Tête dure
Esplanade Camille Mellinet - Médiathèque Jacques Demy
C'est un homme qui n'a pas de corps. Rien qu'une tête sombre, sur un buste abîmé.
C'est un homme qui n'a pas de lèvres, qui n'a pas de regard. Rien qu'un crâne énorme et qui penche.
Coincé contre un drôle de rocher qui s'écaille en reflets, il reste là, à contempler le monde, comme un Prométhée rêveur qui aurait collé son front sur une vitre, la nuit, et ne verrait de la vie que son ombre.
Sa tête est lourde et dure, si lourde, si dure, qu'il faut pour la tenir ce coussin tout carré. A moins que ce ne soit pas du tout un coussin, ce carré de quatre fois quatre carrés, mais un problème, un carré magique par exemple, celui de Dürer pourquoi pas, dont les chiffres se seraient effacés, et qu'il lui faudrait retrouver.
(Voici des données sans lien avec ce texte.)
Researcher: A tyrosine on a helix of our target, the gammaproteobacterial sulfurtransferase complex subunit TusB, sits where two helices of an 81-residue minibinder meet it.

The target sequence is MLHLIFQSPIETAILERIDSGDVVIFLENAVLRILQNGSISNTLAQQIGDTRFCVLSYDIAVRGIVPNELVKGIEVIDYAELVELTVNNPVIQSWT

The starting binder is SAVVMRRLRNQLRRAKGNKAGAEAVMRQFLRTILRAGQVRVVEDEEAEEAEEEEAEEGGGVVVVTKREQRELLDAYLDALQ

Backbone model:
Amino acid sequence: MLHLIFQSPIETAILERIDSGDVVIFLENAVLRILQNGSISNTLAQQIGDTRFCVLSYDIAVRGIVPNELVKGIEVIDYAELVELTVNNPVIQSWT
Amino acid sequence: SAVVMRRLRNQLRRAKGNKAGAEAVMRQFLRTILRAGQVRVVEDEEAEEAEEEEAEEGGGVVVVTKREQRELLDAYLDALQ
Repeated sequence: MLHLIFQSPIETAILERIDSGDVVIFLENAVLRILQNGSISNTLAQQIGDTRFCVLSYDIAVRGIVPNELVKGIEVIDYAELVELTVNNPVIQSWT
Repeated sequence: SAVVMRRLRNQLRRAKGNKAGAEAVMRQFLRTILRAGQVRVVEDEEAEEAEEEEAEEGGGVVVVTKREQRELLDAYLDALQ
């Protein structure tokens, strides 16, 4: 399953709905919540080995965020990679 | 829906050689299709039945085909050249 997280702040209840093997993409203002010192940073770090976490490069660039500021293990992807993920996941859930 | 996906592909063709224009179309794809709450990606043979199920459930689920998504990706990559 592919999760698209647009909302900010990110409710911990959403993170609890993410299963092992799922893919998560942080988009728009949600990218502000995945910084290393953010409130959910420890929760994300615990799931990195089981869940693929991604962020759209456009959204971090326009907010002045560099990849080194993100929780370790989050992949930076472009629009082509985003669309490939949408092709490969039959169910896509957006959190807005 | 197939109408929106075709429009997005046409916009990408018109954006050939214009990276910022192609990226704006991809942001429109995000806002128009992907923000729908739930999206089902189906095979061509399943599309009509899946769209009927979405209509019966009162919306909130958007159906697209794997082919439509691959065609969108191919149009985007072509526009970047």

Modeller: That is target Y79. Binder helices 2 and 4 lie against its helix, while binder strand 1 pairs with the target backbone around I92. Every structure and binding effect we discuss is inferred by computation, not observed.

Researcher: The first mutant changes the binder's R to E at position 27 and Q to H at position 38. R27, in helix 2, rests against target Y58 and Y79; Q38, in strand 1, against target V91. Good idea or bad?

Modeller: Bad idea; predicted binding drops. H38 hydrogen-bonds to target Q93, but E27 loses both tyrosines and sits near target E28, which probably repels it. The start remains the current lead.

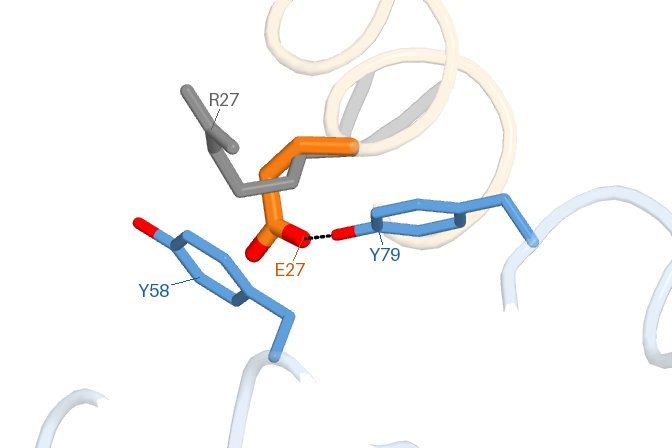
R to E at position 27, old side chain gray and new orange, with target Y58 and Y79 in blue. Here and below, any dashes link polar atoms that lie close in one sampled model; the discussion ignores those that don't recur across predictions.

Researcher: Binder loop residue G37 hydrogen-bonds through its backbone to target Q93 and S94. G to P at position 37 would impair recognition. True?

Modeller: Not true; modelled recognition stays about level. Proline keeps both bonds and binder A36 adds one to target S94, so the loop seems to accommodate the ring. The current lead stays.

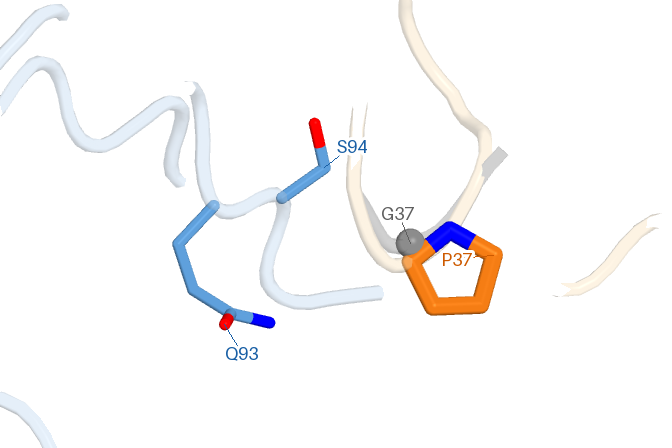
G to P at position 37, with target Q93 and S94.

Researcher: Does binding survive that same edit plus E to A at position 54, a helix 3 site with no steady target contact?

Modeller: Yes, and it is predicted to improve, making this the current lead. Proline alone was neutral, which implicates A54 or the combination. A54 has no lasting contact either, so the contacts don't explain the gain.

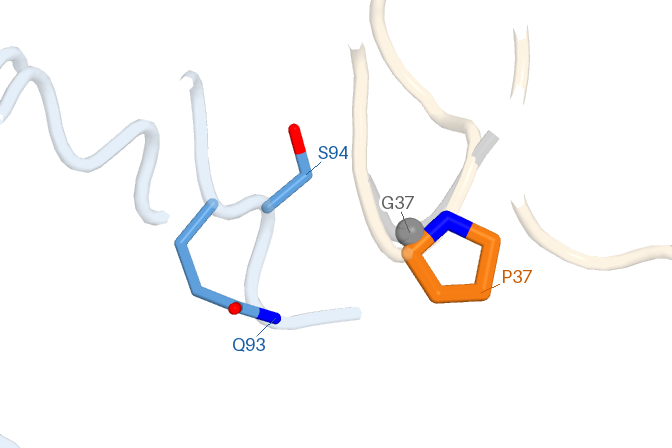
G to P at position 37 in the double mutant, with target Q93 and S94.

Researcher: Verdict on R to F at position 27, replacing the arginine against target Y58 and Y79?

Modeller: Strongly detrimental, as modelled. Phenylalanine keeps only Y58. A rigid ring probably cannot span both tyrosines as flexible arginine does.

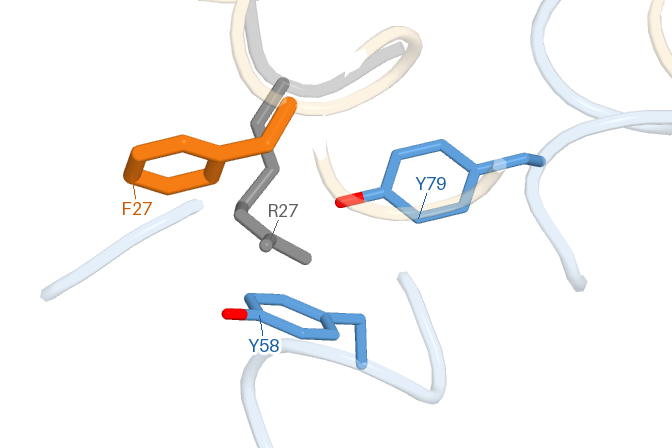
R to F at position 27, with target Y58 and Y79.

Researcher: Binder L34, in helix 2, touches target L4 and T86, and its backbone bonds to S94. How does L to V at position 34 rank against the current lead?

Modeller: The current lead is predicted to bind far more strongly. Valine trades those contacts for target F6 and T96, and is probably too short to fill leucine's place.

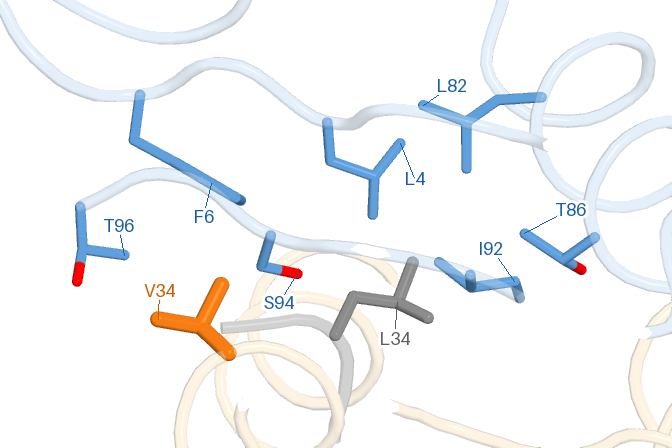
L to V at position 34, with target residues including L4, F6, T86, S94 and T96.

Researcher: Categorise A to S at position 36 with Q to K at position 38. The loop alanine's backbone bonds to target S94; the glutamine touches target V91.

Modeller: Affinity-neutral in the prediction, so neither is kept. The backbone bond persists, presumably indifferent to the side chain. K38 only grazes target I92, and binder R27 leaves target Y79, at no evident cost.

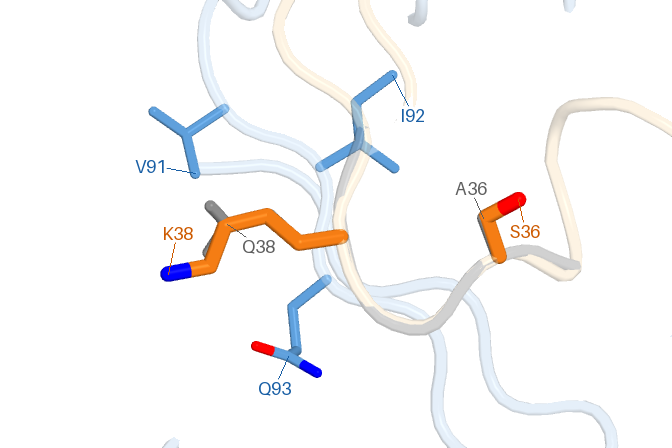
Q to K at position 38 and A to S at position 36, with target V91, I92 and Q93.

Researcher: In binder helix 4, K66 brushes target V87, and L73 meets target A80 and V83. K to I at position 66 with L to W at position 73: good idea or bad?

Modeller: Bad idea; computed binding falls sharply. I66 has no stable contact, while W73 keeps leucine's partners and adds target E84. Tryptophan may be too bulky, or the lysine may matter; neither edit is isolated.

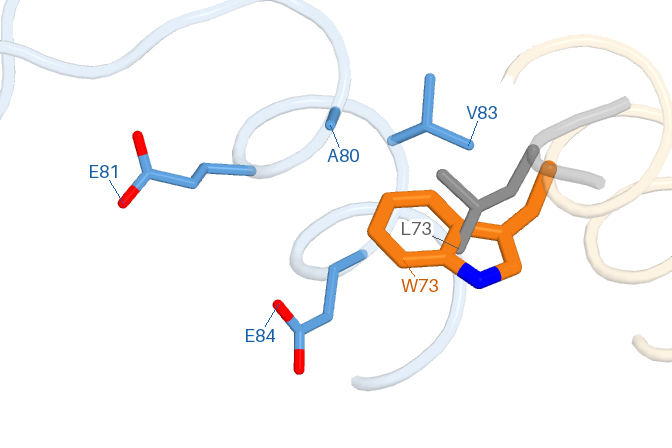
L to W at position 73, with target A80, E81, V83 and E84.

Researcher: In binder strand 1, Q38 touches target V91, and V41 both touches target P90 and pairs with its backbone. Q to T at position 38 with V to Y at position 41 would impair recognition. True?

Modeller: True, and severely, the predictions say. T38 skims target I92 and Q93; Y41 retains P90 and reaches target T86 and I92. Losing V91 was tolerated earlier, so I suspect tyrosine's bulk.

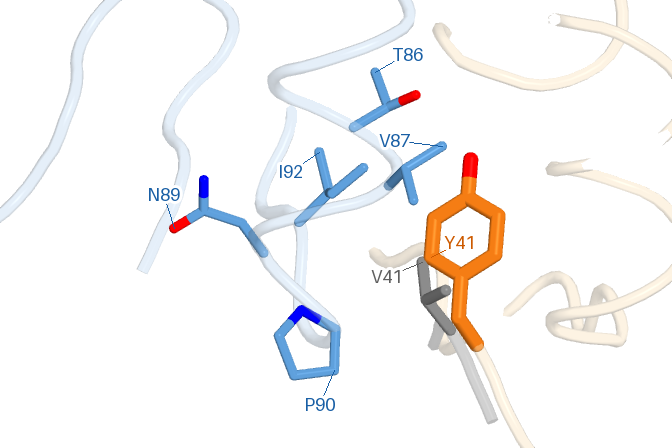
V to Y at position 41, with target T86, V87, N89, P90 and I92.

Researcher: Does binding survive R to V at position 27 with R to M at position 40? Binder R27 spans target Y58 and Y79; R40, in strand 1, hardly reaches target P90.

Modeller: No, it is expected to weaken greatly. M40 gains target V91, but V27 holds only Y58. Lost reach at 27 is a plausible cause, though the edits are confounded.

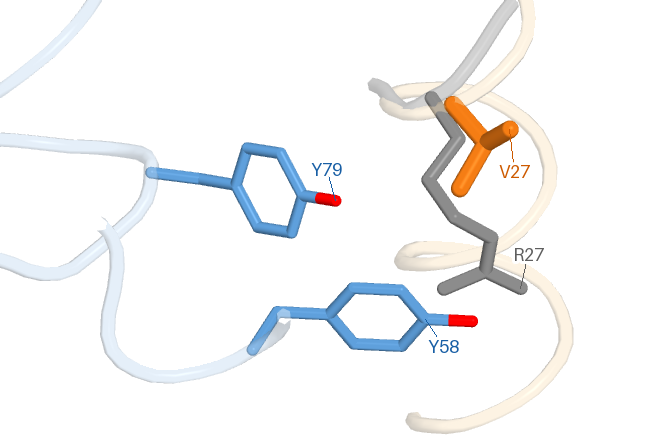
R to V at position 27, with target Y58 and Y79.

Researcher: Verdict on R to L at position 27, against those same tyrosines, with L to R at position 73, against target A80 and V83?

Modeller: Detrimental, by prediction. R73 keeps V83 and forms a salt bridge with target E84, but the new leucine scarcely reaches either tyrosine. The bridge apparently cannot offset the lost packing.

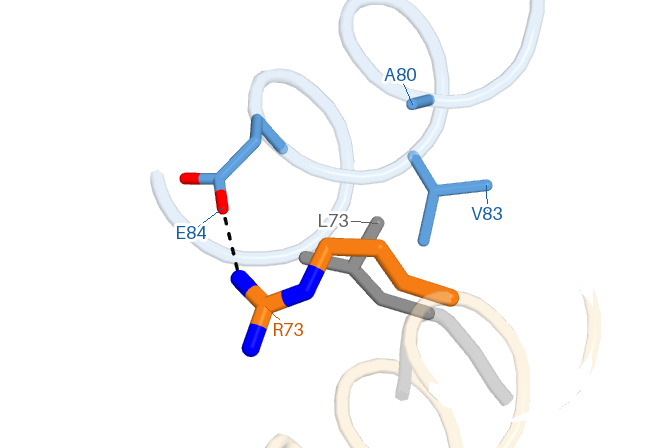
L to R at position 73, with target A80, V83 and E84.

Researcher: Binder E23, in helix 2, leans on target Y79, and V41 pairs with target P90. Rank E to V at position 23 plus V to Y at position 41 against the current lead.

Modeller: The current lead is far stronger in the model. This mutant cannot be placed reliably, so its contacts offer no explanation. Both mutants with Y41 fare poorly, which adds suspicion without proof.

Il est aux prises avec des questions qui l'écrasent, c'est clair, et sa pauvre tête si lourde n'a pas, comme celle de l'ange Mélancholia, la ressource de se poser sur la paume d'une main, sur un coude plié, sur un coin de chair chaude. Tête sans corps, homme tronc, front abstrait, aux prises avec tant de problèmes contre lesquels il a cessé de lutter, il tombe de tout son crâne. Face au vide qui l'attire, il n'y a plus que ce mur de mauvais béton mal recouvert de marbre, ce dernier rempart qui s'effrite et fait de lui un aveugle.
Je crois que c'est un homme de notre temps.